You are viewing a single comment's thread.

view the rest of the comments →

FuckTheGlobalstElite ago

I did not want to make pre-conceived judgments of a Waldorf education based solely on the evidence of JA and CPP connections; however, as I choose paths and investigate down them, this ideology gets stranger and more disturbing.

From the Emerson Waldorf School site, provided by a previous comment that points out the pedo logo, I browsed through newsletters and came across Douglas Gerwin, who was going to be a speaker at the school according to the newsletter I was reading.

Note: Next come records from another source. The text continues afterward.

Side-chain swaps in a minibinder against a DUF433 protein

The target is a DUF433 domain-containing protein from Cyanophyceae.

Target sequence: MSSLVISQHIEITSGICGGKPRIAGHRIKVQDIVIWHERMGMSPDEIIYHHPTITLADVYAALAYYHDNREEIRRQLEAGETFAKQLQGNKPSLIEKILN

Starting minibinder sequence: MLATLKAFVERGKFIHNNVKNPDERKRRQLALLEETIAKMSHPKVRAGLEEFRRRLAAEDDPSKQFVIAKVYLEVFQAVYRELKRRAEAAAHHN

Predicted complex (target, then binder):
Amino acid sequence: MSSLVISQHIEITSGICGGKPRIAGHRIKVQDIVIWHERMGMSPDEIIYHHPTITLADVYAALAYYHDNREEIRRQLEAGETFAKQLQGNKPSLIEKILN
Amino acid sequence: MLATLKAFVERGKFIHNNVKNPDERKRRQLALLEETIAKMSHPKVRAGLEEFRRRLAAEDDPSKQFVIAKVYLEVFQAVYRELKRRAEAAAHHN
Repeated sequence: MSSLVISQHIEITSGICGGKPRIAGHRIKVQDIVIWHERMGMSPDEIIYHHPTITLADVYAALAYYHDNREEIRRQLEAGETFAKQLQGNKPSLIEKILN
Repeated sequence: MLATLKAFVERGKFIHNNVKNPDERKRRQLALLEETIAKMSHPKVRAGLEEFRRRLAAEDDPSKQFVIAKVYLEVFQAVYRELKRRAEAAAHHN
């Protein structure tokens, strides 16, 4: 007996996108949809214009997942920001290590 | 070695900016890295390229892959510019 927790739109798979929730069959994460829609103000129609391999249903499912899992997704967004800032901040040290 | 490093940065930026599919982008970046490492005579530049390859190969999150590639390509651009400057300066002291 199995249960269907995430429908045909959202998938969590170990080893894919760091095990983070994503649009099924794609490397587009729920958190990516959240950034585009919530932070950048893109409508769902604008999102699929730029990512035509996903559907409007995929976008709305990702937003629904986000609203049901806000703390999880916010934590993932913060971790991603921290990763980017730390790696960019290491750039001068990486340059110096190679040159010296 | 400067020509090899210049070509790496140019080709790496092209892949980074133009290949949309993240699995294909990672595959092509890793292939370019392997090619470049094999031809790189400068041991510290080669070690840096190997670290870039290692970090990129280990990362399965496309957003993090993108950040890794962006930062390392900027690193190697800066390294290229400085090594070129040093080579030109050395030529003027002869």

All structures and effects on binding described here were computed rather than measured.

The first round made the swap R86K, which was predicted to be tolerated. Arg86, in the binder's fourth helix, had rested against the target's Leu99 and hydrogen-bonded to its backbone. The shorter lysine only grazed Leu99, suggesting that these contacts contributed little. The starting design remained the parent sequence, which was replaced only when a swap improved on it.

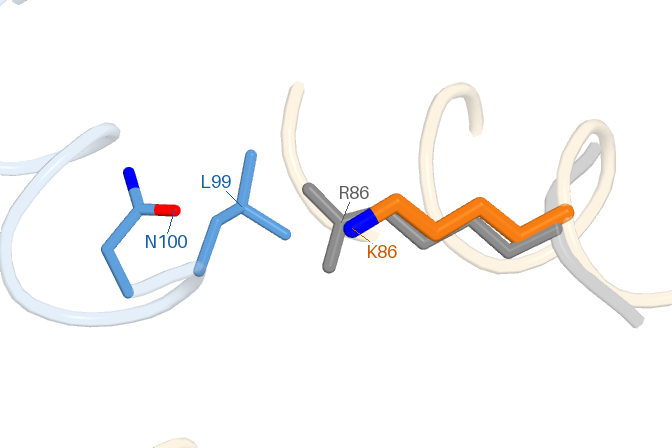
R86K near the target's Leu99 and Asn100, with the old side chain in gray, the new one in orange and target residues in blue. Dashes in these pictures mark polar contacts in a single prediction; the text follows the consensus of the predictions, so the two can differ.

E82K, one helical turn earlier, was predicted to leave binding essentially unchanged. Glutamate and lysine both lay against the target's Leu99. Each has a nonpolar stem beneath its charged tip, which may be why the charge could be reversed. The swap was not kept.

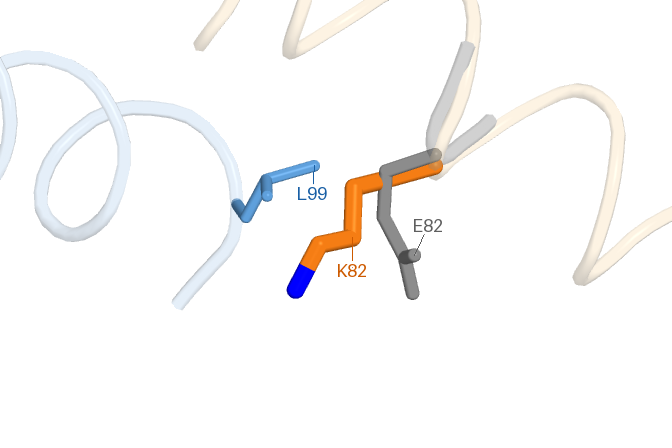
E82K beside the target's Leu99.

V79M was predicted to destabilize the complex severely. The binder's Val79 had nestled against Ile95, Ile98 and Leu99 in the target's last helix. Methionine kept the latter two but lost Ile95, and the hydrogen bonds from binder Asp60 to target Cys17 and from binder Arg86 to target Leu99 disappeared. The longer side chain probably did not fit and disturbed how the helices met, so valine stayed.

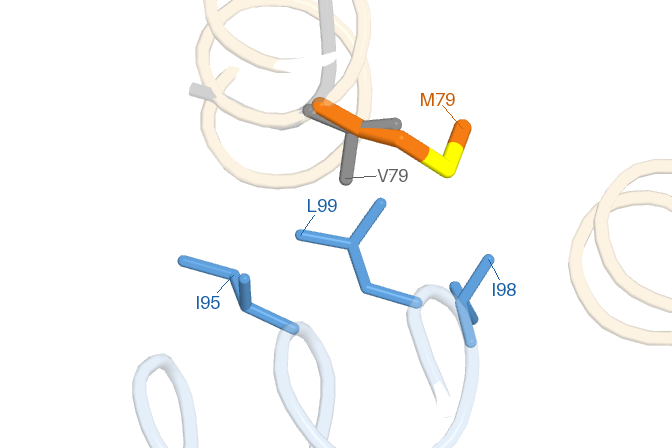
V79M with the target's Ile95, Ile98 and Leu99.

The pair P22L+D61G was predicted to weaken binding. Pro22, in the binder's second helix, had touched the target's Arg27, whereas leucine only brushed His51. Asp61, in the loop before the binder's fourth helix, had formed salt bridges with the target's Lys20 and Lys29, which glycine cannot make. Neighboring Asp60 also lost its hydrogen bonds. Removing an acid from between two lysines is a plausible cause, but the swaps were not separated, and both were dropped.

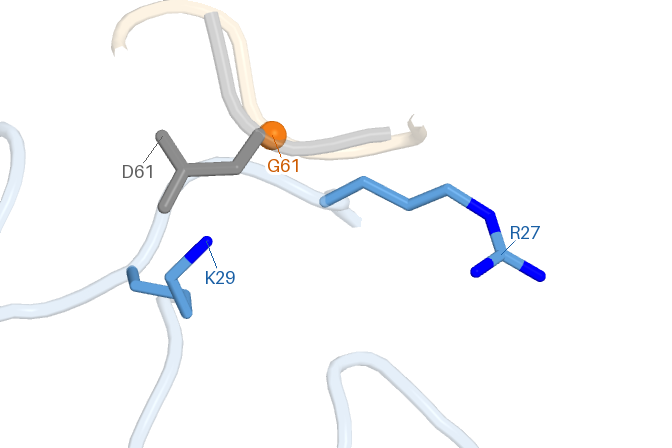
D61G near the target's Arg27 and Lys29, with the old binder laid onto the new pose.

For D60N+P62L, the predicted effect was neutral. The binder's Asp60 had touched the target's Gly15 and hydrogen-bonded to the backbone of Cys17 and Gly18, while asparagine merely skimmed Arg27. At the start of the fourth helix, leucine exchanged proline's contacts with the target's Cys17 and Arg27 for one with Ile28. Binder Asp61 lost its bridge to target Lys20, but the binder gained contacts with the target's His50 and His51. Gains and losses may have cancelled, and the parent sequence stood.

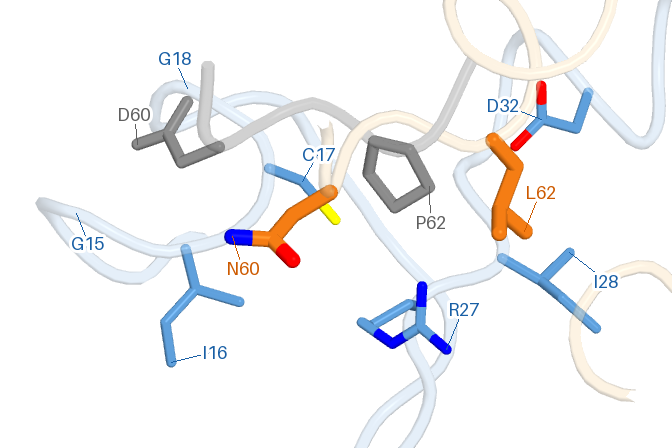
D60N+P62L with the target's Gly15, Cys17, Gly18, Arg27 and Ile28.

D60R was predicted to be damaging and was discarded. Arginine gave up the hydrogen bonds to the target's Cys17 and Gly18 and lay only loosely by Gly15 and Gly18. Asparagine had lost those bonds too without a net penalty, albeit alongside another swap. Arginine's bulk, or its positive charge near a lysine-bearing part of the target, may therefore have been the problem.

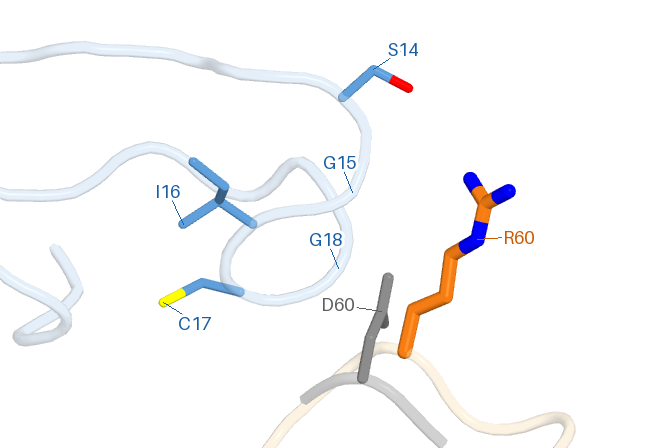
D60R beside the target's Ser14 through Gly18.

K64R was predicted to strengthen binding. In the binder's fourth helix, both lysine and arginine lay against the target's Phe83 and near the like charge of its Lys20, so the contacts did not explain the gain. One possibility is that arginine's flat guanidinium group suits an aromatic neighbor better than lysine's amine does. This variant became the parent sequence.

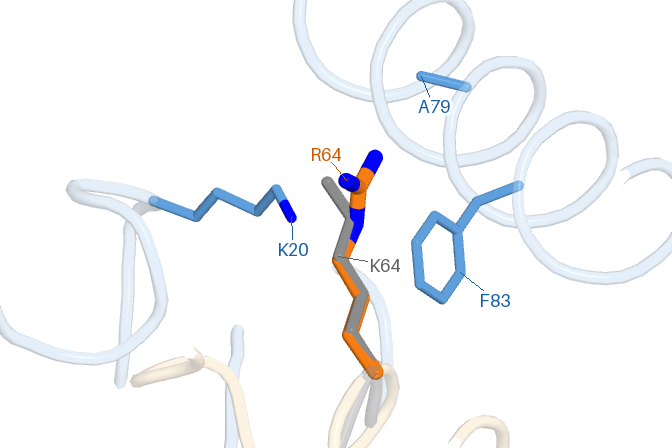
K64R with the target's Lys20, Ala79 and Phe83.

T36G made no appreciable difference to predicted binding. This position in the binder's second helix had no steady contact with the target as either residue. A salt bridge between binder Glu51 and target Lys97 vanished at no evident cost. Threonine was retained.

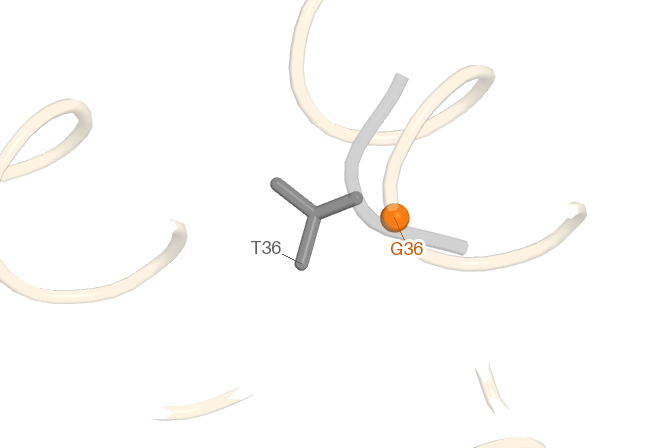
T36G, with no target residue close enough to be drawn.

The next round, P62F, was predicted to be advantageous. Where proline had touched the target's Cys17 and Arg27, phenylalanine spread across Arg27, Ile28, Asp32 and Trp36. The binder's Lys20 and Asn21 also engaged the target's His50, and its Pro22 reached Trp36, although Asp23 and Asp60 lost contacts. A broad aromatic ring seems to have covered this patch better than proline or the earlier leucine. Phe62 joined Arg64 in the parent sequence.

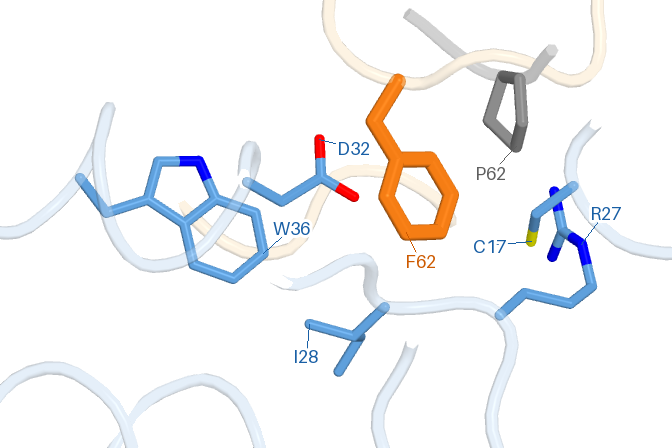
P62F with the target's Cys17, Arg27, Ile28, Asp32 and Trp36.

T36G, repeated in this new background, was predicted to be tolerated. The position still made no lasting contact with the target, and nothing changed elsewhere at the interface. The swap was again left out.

I found and read the introduction to one of his books titled, Trailing Clouds of Glory: Essays on Human Sexuality and the Education of Youth in Waldorf Schools. In the last paragraph on page 8, Gerwin aligns his view with the "intentions" of Johann Wolfgang von Goethe. Well, I looked up Goethe and found that he wrote of both boys and girls: "I like boys a lot, but the girls are even nicer. If I tire of her as a girl, she'll play the boy for me as well" (Goethe, 1884). Goethe also defended pederasty: "Pederasty is as old as humanity itself, and one can therefore say that it is natural, that it resides in nature, even if it proceeds against nature. What culture has won from nature will not be surrendered or given up at any price.".

Don't know about everyone else here, but I find it EXTREMELY FUCKING DISTURBING that Gerwin's sex ed book uses the "intentions" of Goethe to support its approach....just saying....

Singleservename ago

Please. Goethe came up before here on voat and it got really embarassing so before you go any further: Goethe is the bard of the Germans and the most famous figure in German literature.

He lived at the end of the 18th century when pederasty and what we now call pedophilia (except prepubescent) were as normal as slavery and public torture.

He's considered a very important thinker too (not by me) so quotations, citations and paraphrases of his work are standard fare for (pseudo)intellectual discourse.

PizzaGateDiscovery ago

If the references to Goethe are specifically about Essays on Human Sexuality taught at the school then the poster has a good point.